Studio album by María José
- Released: November 9, 2010
- Recorded: 2009–2010
- Genre: Latin pop, pop
- Label: Sei Track Musica
- Producer: Loris Ceroni

María José chronology
| Amante de lo Ajeno (2009) | Amante de lo Bueno (2010) | De Noche (2012) |

Special Edition cover

Singles from Amante de lo Bueno
- "La Ocasión Para Amarnos"; "Un Nuevo Amor"; "Después De Tu Adiós";

= Amante de lo Bueno =

Amante de lo Bueno (Lover of Good Things) is the third album by the Mexican singer María José, and the second cover album followed by the critical success of her sophomore album Amante de lo Ajeno. Described by the singer herself as a "side b" to the last album, she stated she felt the need to record another cover album to add songs she did not get the chance to include on the past album.
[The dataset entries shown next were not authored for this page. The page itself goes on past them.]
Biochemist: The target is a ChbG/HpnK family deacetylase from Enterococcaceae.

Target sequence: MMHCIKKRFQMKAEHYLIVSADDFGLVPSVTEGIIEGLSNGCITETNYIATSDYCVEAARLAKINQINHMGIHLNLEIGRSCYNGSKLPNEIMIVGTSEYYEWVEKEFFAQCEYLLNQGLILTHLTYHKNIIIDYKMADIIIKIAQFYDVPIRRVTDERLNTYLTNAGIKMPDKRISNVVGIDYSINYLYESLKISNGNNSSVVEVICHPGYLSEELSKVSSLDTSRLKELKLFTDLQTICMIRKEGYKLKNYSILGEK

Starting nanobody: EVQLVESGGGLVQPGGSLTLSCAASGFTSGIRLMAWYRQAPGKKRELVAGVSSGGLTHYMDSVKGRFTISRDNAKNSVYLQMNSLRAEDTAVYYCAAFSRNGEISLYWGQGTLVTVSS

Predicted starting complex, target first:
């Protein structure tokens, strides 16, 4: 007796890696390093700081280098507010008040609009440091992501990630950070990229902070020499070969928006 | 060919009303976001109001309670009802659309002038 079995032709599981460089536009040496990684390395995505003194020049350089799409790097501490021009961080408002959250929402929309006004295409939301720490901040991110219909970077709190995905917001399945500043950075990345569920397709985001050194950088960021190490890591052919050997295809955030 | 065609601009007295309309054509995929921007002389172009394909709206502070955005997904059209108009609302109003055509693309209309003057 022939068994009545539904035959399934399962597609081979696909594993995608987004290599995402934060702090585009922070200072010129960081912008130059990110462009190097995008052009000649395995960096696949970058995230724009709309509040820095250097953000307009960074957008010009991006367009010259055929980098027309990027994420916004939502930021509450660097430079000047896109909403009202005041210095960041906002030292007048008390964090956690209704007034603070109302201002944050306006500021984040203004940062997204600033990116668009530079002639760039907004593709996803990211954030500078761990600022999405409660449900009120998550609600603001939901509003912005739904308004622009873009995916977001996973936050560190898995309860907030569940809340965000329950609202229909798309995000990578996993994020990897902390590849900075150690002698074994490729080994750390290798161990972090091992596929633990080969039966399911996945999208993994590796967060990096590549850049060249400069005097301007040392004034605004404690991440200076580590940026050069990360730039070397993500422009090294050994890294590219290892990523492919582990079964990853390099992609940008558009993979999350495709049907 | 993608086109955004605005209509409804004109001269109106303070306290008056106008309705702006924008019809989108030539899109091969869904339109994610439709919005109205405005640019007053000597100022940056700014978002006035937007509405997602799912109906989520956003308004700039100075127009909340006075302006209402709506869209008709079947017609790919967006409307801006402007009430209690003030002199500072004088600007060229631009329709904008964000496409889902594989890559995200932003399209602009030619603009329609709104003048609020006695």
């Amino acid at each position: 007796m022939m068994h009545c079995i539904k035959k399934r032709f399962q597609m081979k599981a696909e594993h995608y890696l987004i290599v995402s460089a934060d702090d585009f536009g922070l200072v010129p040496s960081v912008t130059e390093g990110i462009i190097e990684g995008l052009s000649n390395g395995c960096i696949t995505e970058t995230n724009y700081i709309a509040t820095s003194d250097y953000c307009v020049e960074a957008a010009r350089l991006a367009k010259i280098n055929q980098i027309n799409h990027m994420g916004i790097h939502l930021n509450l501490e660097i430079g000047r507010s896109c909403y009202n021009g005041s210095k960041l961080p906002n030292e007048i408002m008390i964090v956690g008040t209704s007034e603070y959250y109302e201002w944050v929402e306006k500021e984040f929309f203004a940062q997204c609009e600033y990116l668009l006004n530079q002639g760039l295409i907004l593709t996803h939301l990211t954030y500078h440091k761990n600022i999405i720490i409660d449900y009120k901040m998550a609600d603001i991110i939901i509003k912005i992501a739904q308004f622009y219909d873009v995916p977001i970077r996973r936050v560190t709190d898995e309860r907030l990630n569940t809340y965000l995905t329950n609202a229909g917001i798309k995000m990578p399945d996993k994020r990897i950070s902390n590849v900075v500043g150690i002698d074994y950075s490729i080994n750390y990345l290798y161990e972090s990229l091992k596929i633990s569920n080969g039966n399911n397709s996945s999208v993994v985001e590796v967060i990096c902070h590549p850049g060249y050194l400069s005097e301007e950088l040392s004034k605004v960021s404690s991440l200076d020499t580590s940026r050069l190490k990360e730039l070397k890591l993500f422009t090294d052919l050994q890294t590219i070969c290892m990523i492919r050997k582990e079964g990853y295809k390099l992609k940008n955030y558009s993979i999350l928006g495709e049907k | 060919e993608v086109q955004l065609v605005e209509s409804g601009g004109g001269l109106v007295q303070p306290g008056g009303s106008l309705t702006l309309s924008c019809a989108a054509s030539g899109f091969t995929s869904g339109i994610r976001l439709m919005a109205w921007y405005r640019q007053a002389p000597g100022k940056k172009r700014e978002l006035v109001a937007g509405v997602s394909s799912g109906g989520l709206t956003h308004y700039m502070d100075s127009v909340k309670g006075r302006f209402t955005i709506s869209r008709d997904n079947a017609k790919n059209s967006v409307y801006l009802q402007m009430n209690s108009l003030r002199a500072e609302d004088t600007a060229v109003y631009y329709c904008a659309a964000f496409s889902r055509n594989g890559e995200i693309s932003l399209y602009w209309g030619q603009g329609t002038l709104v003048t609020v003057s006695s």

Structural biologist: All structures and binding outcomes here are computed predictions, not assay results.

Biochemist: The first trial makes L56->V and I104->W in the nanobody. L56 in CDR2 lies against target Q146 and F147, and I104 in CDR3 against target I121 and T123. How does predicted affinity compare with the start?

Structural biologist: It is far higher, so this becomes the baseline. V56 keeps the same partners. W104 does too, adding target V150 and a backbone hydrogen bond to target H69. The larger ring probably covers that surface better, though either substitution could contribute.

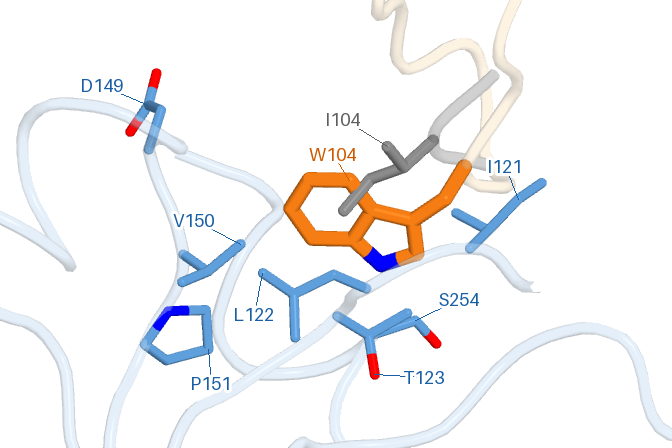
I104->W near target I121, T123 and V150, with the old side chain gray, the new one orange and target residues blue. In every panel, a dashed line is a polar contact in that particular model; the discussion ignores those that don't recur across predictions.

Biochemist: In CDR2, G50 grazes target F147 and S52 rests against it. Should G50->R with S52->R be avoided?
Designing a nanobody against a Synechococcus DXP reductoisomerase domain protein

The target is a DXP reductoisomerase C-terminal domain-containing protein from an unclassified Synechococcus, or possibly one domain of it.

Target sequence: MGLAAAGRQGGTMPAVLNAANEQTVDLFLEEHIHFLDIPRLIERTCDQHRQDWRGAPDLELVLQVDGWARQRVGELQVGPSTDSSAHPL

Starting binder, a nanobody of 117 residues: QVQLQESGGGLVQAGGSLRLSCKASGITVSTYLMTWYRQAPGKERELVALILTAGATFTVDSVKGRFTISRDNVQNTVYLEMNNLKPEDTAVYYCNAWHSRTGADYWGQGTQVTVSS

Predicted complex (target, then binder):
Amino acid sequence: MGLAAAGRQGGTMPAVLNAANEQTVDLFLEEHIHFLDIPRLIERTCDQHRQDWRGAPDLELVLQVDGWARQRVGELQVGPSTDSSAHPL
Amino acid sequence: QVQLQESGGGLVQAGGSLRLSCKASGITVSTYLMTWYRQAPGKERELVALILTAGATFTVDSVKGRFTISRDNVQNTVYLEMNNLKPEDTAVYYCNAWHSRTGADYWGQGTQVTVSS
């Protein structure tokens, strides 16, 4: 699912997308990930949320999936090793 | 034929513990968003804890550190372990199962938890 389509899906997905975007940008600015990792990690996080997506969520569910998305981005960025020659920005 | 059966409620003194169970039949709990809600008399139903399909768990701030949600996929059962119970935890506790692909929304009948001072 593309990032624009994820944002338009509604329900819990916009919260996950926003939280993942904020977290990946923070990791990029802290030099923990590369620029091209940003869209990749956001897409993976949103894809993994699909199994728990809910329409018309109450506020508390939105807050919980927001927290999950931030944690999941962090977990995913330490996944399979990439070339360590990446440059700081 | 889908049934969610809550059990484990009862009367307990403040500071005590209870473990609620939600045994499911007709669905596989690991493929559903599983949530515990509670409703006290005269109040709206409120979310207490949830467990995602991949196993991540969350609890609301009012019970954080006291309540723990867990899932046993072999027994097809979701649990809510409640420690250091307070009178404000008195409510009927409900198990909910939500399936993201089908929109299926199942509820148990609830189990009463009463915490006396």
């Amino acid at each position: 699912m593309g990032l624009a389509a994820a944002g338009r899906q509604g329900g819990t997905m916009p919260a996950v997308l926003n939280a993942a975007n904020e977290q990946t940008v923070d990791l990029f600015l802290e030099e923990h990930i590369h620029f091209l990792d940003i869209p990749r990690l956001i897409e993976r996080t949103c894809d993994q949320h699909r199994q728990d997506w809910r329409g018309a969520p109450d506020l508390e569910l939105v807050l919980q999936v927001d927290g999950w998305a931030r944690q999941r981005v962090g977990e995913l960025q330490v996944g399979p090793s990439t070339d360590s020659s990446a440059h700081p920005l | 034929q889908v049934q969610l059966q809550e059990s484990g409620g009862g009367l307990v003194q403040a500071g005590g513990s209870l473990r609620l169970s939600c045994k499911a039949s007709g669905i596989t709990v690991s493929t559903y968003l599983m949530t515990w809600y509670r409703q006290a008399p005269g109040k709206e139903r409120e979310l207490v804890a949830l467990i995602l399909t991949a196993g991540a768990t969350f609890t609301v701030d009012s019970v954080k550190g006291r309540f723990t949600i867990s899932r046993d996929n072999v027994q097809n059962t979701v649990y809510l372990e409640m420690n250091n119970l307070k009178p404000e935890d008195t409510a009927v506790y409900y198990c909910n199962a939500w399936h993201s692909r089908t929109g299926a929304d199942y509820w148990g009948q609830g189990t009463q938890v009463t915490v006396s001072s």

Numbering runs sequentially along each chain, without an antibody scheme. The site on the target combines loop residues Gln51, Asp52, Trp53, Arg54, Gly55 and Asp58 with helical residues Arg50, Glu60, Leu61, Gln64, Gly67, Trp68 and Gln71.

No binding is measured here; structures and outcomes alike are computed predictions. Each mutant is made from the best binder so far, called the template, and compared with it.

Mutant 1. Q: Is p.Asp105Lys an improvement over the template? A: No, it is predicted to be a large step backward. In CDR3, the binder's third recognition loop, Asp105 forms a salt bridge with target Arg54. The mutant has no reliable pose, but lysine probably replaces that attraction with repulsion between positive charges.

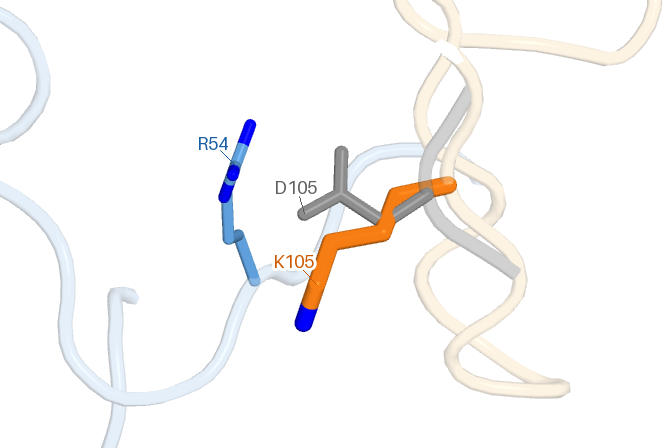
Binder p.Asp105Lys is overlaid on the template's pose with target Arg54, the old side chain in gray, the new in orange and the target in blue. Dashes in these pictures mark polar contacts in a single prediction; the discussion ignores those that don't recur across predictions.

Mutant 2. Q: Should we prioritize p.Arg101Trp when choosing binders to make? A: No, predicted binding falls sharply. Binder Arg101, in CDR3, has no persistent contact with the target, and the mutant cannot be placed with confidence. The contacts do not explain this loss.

The album was re-released a year after its release as a Special Edition that included three newly recorded covers plus a DVD featuring concert footage from the album's accompanying tour.

==Track listing==

| # | Title | Length |
|---|---|---|
| 01. | "Un Nuevo Amor" | 3:55 |
| 02. | "Francamente" | 3:47 |
| 03. | "La Ocasión Para Amarnos" | 3:59 |
| 04. | "No Soy Una Muñeca" | 3:36 |
| 05. | "Después De Tu Adiós" | 3:29 |
| 06. | "Castillos" | 3:59 |
| 07. | "Sera El Ángel" | 3:50 |
| 08. | "Baila" | 3:52 |
| 09. | "Este Amor Ya No Se Toca" | 3:35 |
| 10. | "Completamente Tuya" | 4:08 |
| 11. | "Corazón Encadenado" | 3:29 |

Special Edition bonus tracks
| No. | Title | Length |
|---|---|---|
| 12. | "Fijate Que No" | 2:54 |
| 13. | "Hoy Tengo Ganas de Ti" | 3:49 |
| 14. | "Si Pero No" | 3:24 |

Special Edition bonus DVD: María José en Concierto
| No. | Title | Length |
|---|---|---|
| 1. | "Castillos" |  |
| 2. | "No Soy Una Muñeca" |  |
| 3. | "Fijate Que No" (Duet with Paty Cantú) |  |
| 4. | "Este Amor No Se Toca" |  |
| 5. | "Medley" (Sola No, Yo No Se Estar / ¿Quien Eres Tú? / Este Hombre No Se Toca) |  |
| 6. | "Un Nuevo Amor" |  |
| 7. | "Me Equivoque" |  |
| 8. | "Mi Amor, Amor" |  |
| 9. | "La Ocasion Para Amarnos" |  |
| 10. | "Adelante Corazon" |  |
| 11. | "No Soy Una Señora" |  |

==Singles==

==="La Ocasion Para Amarnos"===

La Ocasion Para Amarnos

"La Ocasion Para Amarnos" ("The Occasion to Love Us") was released as the lead single from Maria Jose's third album Amante de lo Ajeno. Following the theme from her past album, the single is cover originally sung by Mexican actress and singer Daniela Romo.

==="Un Nuevo Amor"===

"Un Nuevo Amor"

"Un Nuevo Amor" ("A New Love") was released as the second single from the album. It was originally sung by Maria Del Sol.

==Charts==

| Chart (2009) | Peak position |
|---|---|
| Mexican Albums (Top 100 Mexico) | 1 |

== Certifications ==

| Region | Certification | Certified units/sales |
| Mexico (AMPROFON) | Platinum+Gold | 90,000^{^} |
^{^} Shipments figures based on certification alone.